Sadly, I forgot how I wasn’t able to set myself free from most of my problems without the help of other believers.
Bear one another’s burden, and thereby fulfill the law of Christ. (Galatians 6:2)
Thus, I ask forgiveness from my black brothers and sisters for my sin of being lukewarm in loving them.
(Excerpt from my upcoming book entitled A Black River by Larry Nevenhoven)
6 responses to “I AM NOT RACIST…or am I?”
My brother, Larry, I rejoice to learn of this revelation and the transformation it’s having in your attitude and relationships to black people. I encourage you to read “THE COLOR OF COMPROMISE: The Truth about the American Church’s Complicity in Racism” by Jemar Tisby. I recommended it to the staff at our church and it was one of the reasons why our predominantly white suburban church has begun to acknowledge its complicity in racism and is actively pursuing some of the book’s practical ways of bringing about racial reconciliation and a more equitable and inclusive environment among God’s people. Blessings to you and your family, and until we meet again, keep writing.
Thanks. I will check “The Color of Compromise” out.
Thank you Mr. Larry, and thank you Derrick for the book suggestion!

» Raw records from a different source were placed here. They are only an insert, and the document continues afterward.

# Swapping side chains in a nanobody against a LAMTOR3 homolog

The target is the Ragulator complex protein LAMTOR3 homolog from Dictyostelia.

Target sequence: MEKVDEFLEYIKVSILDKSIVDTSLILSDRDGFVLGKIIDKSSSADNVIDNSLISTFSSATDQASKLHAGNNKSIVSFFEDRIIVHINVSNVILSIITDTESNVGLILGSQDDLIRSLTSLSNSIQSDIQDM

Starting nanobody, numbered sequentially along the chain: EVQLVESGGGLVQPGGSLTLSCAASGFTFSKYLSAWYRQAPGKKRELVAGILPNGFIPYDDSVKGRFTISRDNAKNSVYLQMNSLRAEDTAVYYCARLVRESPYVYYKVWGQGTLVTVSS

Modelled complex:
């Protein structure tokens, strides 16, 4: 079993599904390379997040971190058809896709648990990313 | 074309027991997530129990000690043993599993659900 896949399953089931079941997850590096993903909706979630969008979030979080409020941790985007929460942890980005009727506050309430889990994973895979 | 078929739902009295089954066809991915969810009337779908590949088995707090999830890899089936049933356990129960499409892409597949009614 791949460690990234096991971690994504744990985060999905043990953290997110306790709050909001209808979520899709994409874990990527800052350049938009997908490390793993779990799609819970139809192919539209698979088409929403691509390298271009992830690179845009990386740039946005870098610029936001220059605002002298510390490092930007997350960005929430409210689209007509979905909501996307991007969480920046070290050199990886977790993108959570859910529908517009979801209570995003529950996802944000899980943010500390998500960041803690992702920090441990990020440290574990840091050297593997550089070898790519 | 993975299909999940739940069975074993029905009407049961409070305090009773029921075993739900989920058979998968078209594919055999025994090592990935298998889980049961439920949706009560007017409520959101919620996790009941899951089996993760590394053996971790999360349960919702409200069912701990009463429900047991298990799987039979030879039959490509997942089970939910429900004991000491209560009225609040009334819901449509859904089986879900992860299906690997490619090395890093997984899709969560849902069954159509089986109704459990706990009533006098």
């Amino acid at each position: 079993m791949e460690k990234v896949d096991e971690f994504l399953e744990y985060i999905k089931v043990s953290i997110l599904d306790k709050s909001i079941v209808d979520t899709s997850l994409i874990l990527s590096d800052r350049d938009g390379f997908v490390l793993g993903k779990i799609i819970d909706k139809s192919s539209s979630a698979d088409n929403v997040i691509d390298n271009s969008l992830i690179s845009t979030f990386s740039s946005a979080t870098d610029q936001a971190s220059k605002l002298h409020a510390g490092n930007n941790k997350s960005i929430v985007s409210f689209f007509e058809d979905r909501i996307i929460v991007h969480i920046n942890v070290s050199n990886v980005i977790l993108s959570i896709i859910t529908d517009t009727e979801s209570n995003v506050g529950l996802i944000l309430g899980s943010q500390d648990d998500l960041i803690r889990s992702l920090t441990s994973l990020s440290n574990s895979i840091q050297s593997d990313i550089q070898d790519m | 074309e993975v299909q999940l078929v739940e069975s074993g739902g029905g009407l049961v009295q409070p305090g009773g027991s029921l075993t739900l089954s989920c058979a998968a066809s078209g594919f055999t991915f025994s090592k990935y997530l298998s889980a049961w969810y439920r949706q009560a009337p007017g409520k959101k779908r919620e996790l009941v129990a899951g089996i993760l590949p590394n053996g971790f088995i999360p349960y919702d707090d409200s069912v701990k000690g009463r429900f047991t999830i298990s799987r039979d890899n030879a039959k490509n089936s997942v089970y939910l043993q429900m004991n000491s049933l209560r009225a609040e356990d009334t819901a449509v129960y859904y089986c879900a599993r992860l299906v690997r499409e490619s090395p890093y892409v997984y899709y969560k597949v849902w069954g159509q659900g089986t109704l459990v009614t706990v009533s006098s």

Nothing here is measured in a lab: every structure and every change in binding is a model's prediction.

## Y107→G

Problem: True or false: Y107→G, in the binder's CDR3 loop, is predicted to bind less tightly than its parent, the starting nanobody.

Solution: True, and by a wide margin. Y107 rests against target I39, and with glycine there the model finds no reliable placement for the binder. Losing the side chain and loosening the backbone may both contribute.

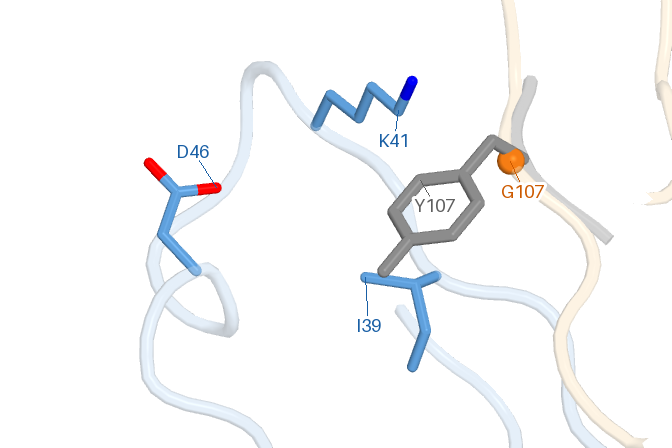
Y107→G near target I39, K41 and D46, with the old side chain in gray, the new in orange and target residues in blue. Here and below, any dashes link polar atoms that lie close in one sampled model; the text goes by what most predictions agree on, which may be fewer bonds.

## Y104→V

Thanks. God bless the grandmother of Lilly and Roman Prescott and her whole family.
I had a FaceTime with Lily the other night and was exhausted in less than 10 minutes. She had me running around the house, showing her something else, and something else, and something else. :). I’m clearly out of shape and need to get prepared for the next full on visit! :).
Aren’t grandchildren the greatest? We grandparents are willing to jump headfirst into whatever to make them happy. I’m like that, too. God bless you.